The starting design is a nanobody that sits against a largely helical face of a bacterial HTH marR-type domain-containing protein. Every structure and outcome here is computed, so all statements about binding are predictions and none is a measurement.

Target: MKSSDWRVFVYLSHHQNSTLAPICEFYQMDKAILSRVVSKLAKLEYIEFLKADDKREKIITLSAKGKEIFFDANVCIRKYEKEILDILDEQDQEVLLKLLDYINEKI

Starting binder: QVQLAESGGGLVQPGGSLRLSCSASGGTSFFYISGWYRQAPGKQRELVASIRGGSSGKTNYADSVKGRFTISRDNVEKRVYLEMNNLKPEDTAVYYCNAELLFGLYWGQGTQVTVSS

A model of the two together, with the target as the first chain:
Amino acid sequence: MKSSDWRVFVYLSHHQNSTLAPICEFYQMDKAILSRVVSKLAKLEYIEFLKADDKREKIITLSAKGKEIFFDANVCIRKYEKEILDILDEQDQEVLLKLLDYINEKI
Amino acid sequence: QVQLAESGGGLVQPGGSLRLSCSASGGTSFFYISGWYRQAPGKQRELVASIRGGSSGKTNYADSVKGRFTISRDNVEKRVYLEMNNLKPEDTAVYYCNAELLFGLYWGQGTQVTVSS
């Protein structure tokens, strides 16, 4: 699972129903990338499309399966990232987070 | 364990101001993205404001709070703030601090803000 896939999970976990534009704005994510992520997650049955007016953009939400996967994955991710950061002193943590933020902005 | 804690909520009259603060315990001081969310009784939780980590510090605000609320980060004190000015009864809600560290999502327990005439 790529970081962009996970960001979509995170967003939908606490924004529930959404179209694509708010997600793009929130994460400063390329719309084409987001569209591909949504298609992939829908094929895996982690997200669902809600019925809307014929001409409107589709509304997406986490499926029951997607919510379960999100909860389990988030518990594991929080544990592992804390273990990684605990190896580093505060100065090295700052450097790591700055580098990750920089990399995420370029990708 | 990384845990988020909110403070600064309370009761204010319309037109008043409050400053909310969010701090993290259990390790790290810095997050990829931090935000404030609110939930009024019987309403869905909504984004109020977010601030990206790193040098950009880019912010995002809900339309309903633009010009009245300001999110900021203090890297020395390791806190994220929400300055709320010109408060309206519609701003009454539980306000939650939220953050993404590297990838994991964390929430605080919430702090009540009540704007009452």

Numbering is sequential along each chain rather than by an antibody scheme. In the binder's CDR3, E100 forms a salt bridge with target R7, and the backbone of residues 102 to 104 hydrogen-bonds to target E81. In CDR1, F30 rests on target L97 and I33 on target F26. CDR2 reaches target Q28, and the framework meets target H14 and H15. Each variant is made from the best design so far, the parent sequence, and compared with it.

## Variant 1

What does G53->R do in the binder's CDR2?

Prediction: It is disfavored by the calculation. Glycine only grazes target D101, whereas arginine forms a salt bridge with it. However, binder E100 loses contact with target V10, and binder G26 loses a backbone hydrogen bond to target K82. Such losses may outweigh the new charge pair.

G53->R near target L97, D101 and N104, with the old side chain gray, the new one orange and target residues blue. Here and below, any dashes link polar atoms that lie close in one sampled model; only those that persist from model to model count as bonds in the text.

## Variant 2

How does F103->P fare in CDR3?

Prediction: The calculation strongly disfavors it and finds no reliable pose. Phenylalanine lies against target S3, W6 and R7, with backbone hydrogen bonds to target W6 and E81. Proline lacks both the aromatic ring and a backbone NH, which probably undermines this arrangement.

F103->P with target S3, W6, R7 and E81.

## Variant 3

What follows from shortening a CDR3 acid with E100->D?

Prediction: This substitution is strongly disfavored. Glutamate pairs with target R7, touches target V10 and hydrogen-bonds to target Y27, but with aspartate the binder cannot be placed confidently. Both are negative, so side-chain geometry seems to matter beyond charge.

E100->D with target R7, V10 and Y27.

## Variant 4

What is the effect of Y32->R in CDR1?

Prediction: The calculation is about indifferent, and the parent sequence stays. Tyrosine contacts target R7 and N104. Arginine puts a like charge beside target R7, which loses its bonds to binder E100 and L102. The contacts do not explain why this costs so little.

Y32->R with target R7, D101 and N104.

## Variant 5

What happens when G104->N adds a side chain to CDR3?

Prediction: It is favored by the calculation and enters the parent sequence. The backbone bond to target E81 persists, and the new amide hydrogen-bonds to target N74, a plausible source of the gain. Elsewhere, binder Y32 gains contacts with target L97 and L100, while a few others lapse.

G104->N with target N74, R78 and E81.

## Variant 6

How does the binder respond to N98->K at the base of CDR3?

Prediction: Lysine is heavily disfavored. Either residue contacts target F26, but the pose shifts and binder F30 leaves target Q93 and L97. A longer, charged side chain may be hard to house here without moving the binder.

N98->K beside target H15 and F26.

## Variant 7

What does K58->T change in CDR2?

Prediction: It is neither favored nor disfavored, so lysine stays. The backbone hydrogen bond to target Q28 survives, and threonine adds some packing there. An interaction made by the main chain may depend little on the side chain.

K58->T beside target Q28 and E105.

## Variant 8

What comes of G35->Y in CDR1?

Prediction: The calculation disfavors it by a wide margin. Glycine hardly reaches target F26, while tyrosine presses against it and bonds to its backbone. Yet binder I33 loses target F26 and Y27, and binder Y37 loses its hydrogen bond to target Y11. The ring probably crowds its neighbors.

========

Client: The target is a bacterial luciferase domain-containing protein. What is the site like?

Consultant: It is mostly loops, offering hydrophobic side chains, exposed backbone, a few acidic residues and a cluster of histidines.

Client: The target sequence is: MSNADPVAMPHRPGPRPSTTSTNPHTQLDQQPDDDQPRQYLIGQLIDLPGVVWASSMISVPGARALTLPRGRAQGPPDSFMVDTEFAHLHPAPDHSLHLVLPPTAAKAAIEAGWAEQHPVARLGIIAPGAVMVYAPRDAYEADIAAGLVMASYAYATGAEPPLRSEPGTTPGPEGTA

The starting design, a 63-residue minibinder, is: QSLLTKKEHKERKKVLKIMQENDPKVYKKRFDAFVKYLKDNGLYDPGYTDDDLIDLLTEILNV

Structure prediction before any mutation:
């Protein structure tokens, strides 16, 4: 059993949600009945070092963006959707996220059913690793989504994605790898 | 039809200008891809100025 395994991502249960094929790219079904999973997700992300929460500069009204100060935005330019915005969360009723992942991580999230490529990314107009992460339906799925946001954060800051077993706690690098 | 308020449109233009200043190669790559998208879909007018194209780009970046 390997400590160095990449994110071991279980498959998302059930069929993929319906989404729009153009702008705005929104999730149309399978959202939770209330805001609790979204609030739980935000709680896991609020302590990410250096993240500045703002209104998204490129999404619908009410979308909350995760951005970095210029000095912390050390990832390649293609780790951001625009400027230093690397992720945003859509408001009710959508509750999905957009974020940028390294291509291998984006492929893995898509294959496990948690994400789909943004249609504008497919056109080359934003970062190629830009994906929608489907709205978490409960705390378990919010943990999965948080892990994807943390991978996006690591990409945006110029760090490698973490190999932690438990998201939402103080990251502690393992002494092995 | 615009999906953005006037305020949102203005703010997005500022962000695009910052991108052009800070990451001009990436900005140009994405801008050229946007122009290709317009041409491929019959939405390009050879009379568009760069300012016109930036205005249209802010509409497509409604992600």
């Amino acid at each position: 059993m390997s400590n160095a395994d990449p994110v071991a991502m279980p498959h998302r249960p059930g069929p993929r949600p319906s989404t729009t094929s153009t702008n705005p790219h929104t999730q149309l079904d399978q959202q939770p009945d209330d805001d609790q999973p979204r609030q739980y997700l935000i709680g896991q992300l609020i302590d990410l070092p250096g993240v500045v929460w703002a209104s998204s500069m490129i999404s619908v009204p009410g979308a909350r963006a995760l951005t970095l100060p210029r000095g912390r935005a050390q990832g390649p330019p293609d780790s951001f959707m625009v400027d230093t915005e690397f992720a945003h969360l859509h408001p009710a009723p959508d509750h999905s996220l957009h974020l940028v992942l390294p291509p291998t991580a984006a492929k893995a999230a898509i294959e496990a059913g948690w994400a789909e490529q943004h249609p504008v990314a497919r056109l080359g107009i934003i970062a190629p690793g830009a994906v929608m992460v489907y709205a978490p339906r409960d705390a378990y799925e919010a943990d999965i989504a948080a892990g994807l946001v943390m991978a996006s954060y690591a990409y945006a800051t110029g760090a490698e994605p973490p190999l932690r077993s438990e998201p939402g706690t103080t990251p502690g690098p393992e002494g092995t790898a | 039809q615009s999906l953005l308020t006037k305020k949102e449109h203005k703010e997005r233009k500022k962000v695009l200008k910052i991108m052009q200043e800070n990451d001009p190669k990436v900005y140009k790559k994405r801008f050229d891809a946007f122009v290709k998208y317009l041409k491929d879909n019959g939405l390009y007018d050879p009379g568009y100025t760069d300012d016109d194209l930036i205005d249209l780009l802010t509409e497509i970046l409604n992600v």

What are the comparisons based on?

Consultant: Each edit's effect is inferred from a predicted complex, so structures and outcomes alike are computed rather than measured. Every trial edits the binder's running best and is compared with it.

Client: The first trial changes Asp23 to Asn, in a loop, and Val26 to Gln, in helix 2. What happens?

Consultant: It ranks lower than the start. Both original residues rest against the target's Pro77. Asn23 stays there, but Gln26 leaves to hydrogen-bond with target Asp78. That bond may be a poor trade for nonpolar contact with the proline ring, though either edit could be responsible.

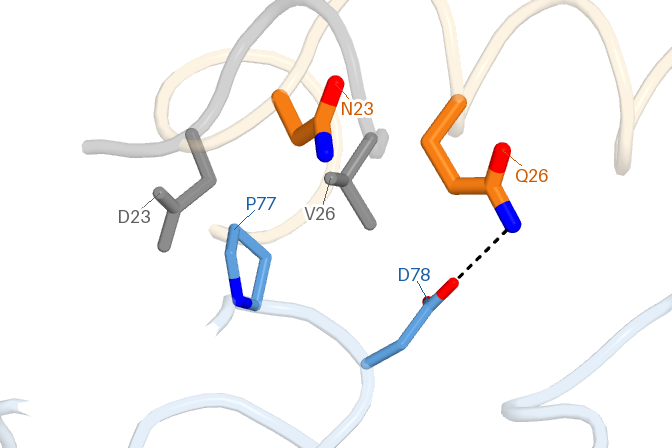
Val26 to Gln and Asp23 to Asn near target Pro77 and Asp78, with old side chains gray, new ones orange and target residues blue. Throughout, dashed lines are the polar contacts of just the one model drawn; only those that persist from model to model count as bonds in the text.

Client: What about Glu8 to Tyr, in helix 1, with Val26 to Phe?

========

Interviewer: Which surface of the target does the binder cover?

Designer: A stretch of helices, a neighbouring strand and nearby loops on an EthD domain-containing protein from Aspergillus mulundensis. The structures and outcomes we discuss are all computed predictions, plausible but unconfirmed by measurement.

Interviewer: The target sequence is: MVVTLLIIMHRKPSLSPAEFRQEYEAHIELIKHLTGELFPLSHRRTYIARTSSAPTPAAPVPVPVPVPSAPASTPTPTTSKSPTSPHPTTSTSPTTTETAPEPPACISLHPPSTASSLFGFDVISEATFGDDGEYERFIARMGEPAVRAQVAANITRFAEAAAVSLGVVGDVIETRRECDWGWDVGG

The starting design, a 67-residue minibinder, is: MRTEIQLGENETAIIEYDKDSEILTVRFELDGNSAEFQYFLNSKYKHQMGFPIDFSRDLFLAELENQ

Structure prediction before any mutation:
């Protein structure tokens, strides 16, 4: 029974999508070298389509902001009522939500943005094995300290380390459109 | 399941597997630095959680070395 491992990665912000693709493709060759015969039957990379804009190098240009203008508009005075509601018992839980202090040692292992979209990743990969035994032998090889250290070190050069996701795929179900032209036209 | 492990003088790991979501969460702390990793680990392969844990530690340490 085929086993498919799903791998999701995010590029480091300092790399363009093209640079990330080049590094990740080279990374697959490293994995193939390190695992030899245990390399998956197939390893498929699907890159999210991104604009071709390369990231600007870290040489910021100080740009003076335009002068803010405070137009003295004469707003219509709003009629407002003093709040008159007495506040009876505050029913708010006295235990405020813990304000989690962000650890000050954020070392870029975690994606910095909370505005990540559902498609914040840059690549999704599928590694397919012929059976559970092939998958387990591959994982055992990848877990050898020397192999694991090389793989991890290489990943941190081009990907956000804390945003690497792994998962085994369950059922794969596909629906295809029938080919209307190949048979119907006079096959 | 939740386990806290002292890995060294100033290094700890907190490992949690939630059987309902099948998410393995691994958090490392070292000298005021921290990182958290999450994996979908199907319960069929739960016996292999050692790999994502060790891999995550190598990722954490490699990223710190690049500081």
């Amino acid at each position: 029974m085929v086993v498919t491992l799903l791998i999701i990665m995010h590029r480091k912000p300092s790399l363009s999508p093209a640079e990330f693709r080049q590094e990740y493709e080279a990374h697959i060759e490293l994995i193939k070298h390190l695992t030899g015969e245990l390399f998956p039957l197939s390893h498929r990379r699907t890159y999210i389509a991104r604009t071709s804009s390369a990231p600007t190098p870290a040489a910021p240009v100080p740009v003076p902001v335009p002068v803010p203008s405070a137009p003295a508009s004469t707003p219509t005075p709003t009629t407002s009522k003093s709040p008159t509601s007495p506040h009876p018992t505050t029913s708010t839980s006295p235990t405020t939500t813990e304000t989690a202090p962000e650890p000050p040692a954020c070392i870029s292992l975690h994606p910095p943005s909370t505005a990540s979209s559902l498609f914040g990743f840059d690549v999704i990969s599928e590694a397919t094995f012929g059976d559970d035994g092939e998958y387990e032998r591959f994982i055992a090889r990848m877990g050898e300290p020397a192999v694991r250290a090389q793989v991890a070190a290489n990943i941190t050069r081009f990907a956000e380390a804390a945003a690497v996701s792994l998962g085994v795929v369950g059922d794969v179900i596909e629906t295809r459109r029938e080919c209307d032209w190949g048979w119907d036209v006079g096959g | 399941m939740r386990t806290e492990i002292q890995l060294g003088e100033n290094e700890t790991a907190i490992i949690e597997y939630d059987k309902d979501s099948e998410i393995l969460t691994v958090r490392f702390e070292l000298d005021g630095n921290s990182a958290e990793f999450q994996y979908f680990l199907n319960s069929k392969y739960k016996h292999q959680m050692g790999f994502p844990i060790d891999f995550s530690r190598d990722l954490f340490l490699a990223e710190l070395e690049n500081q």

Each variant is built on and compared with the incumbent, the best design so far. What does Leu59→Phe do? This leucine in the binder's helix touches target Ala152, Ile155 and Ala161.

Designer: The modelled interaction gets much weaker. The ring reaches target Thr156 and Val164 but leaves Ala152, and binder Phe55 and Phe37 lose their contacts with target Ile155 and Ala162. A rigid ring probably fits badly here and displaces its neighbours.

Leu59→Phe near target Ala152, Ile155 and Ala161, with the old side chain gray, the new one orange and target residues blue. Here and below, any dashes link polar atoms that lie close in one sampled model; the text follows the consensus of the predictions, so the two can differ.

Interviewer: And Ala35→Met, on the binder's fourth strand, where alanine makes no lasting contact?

========

■ **WHAT THE TASK ASKS**
Copy the lines above exactly, beginning at the line that has "Val26 to Gln and" and stopping after the line that has "Client: What about", and omit the rest.

■ **PROBLEM SOLUTION**
Val26 to Gln and Asp23 to Asn near target Pro77 and Asp78, with old side chains gray, new ones orange and target residues blue. Throughout, dashed lines are the polar contacts of just the one model drawn; only those that persist from model to model count as bonds in the text.

Client: What about Glu8 to Tyr, in helix 1, with Val26 to Phe?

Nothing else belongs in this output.